REQUIREMENT ->
For the entries below, the result should be an exact transcription of the lines from the one with "P63M and E58N" up to and including the one with "These edits are", and only those.

● ● ●

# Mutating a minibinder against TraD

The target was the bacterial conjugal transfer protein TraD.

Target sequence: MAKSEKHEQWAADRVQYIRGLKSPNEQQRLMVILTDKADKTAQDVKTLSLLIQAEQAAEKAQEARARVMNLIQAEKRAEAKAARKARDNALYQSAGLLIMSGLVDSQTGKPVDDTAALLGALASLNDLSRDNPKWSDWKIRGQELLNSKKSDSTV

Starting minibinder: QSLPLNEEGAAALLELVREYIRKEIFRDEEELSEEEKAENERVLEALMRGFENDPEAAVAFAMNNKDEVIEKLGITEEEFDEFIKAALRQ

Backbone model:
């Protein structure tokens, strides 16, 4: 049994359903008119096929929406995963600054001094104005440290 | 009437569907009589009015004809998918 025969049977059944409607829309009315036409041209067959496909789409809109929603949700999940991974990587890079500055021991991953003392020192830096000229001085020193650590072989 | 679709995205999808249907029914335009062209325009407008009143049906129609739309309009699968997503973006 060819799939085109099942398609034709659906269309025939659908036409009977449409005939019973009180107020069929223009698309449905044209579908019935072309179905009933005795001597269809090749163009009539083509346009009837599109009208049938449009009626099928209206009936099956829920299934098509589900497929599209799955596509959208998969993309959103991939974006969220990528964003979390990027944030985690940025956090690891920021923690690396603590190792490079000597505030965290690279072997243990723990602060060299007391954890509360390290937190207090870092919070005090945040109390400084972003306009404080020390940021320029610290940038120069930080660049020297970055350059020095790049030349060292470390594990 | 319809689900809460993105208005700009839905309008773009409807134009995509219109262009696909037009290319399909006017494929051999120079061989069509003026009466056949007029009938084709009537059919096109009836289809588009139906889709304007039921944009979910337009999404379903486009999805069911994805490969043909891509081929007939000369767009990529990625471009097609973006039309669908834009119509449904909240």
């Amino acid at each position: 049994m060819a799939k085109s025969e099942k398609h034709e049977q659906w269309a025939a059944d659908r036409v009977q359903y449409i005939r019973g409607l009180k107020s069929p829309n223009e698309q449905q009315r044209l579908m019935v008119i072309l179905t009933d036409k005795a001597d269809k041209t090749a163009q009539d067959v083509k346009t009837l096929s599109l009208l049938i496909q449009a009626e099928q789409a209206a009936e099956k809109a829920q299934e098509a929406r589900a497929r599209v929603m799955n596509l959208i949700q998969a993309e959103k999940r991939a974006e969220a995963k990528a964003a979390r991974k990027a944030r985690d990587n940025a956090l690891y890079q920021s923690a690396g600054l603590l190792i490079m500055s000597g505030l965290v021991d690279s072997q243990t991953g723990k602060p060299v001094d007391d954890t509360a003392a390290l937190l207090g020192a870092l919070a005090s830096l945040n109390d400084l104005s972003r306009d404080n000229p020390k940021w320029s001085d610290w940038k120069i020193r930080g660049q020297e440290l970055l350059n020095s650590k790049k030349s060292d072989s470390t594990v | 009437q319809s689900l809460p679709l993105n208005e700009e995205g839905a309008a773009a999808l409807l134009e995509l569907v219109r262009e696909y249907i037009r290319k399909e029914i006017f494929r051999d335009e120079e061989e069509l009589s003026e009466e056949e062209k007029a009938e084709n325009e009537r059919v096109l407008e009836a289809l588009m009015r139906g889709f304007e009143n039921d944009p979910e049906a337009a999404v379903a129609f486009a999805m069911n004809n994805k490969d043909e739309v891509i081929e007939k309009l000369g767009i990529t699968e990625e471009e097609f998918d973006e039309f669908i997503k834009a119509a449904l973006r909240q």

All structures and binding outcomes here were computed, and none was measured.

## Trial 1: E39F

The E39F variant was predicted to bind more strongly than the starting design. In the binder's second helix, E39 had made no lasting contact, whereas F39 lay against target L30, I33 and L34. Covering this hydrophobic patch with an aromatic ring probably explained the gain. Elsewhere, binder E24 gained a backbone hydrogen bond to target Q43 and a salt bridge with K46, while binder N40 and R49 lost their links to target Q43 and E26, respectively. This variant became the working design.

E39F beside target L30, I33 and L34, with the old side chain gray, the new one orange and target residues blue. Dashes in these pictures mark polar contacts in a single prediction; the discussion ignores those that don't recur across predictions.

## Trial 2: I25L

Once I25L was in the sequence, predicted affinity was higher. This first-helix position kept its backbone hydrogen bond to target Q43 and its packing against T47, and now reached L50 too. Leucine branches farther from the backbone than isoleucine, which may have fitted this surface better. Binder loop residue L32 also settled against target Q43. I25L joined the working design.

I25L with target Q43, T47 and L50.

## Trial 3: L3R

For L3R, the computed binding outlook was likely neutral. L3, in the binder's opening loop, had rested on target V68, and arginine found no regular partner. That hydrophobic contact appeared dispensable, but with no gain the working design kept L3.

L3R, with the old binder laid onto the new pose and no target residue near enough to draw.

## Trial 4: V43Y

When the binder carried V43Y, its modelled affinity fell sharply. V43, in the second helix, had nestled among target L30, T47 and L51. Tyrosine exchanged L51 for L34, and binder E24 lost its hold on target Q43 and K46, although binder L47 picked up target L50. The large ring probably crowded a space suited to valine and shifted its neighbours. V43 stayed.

● ● ●

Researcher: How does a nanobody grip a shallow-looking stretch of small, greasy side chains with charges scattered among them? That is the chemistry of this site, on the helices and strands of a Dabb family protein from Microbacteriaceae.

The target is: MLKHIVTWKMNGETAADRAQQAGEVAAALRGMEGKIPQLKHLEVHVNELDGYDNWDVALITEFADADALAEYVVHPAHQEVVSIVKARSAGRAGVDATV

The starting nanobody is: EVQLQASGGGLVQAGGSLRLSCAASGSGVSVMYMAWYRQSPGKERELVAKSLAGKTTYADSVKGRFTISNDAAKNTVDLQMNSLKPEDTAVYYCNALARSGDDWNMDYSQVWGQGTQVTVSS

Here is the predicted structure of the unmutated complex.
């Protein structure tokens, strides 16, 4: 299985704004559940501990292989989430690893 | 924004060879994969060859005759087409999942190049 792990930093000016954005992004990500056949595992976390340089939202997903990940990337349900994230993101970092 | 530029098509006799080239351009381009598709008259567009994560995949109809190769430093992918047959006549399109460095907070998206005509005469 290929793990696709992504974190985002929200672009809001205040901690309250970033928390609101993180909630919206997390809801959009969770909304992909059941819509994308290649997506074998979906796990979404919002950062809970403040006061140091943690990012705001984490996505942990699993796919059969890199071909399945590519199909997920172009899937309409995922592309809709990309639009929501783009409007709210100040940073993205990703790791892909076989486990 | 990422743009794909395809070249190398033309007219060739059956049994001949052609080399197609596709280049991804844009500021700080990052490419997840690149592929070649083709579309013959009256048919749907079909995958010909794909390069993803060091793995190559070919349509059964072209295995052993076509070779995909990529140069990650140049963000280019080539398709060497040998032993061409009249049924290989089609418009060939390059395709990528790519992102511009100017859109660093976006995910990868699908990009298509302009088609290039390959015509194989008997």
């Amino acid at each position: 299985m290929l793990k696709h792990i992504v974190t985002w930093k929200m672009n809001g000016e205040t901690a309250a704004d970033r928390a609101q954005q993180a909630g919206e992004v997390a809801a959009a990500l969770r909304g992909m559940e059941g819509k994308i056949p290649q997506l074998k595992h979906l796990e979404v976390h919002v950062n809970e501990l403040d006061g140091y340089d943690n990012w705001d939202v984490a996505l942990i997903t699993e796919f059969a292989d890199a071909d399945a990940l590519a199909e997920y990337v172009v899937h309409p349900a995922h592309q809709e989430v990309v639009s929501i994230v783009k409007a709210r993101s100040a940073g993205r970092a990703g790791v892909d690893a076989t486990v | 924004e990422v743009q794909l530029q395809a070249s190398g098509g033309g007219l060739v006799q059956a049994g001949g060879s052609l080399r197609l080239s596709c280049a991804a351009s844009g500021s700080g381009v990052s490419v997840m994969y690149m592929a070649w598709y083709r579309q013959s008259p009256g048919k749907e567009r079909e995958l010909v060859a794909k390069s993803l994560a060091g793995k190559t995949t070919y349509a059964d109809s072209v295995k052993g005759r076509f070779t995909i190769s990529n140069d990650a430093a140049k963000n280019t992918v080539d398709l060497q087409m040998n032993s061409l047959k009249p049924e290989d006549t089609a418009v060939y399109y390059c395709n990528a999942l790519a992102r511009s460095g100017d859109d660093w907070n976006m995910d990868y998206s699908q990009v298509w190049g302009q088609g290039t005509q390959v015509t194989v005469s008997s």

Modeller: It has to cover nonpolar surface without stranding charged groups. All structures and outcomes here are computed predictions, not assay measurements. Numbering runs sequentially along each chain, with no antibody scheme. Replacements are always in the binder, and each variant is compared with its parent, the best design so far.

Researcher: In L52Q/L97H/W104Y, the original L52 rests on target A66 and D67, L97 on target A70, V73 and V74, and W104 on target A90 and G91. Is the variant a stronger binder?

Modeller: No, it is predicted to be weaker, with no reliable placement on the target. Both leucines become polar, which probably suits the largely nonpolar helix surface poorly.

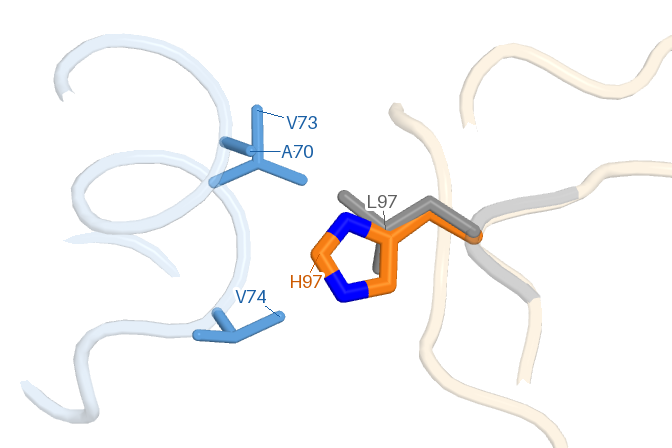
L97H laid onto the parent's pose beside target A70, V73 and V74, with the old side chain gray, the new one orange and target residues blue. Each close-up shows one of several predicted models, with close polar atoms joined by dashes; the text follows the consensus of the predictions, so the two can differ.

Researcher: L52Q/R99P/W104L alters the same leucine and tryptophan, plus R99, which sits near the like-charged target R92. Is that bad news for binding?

● ● ●

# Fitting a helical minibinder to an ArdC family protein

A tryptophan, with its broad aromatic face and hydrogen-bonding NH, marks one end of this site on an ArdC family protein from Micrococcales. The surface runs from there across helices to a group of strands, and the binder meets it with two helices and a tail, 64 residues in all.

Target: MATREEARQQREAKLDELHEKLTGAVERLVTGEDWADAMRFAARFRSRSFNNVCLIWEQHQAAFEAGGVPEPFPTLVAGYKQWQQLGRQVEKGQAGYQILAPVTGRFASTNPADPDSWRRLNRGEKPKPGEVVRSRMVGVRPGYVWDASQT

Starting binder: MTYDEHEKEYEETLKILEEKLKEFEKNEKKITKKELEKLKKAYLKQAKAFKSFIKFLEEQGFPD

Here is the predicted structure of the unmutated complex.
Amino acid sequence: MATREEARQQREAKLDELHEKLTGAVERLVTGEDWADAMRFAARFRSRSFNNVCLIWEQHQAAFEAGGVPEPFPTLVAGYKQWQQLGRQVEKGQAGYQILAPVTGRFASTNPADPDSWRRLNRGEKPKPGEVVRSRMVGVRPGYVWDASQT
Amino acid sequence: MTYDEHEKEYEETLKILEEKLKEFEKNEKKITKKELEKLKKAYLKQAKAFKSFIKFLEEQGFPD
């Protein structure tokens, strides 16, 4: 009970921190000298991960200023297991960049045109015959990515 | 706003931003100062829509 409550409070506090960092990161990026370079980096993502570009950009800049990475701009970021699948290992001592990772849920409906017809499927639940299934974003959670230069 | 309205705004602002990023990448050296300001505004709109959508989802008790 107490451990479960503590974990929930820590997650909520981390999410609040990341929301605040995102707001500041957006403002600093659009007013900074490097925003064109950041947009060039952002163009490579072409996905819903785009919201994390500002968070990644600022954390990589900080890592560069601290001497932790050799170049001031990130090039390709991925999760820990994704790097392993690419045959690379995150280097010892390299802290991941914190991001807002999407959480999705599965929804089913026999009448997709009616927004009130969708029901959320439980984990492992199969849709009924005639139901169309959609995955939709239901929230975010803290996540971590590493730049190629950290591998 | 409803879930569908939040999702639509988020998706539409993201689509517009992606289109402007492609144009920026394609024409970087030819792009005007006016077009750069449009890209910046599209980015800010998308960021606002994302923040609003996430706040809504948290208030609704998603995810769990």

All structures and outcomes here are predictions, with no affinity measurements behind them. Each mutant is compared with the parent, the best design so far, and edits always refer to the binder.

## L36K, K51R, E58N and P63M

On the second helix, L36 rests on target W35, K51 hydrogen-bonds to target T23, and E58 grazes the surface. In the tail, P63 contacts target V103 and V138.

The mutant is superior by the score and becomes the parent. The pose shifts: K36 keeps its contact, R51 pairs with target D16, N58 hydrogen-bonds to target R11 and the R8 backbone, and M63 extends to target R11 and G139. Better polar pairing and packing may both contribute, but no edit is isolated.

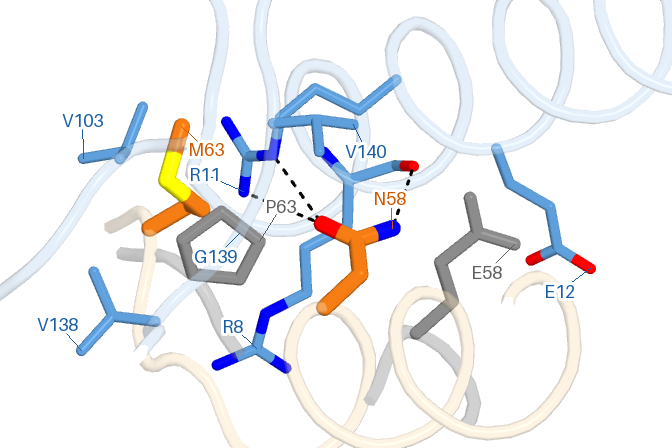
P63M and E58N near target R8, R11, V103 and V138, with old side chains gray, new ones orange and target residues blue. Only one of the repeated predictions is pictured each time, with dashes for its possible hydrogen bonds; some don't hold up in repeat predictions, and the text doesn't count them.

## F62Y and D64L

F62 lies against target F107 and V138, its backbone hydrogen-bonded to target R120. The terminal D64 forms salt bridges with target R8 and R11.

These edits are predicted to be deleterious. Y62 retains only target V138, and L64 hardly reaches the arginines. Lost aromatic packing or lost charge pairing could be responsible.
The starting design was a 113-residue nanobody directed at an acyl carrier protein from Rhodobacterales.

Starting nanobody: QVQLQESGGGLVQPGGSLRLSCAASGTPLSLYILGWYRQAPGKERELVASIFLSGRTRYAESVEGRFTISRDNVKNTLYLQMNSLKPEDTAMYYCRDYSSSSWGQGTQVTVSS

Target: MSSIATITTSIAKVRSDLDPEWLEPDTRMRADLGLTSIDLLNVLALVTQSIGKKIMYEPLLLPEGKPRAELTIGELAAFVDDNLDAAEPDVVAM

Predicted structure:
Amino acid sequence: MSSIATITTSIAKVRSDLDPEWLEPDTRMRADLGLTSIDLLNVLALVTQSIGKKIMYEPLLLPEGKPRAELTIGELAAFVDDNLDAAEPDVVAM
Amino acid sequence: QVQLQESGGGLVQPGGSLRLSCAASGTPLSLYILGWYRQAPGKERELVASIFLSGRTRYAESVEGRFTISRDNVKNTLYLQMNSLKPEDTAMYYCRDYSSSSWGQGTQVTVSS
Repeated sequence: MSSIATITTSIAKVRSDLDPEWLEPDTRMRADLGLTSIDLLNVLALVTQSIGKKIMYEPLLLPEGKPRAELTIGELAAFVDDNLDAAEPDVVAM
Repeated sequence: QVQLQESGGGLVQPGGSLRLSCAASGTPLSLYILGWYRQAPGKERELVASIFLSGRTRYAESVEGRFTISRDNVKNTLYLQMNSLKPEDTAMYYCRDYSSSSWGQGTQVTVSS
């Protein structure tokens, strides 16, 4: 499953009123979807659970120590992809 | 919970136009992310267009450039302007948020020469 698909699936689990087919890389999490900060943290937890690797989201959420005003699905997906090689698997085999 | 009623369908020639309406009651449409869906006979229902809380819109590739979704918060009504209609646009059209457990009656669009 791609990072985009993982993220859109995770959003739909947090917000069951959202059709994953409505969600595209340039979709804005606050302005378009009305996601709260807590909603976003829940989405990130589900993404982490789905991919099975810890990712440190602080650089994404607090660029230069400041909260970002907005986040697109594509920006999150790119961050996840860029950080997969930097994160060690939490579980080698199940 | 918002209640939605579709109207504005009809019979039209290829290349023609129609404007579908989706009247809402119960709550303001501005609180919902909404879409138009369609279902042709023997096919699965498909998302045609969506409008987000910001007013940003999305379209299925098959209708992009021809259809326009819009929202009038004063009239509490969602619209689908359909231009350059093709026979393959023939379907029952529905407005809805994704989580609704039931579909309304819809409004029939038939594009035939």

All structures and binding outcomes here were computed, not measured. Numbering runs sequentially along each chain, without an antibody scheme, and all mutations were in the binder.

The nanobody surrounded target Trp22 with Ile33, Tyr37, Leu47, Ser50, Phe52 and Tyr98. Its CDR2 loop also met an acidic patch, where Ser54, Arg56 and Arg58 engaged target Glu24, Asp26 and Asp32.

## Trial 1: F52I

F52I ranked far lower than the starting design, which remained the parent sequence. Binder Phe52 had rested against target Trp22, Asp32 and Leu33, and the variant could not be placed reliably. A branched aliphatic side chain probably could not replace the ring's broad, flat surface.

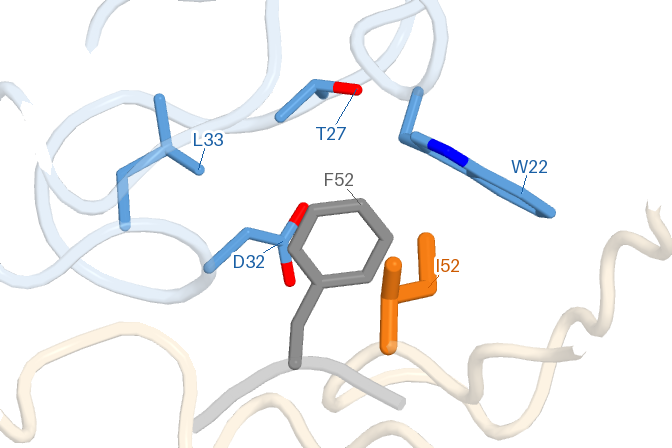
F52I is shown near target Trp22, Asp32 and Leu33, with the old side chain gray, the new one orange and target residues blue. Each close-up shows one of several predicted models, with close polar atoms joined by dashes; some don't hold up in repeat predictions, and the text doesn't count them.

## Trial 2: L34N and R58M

● ● ●

TASK OUTPUT ->
P63M and E58N near target R8, R11, V103 and V138, with old side chains gray, new ones orange and target residues blue. Only one of the repeated predictions is pictured each time, with dashes for its possible hydrogen bonds; some don't hold up in repeat predictions, and the text doesn't count them.

## F62Y and D64L

F62 lies against target F107 and V138, its backbone hydrogen-bonded to target R120. The terminal D64 forms salt bridges with target R8 and R11.

These edits are predicted to be deleterious. Y62 retains only target V138, and L64 hardly reaches the arginines. Lost aromatic packing or lost charge pairing could be responsible.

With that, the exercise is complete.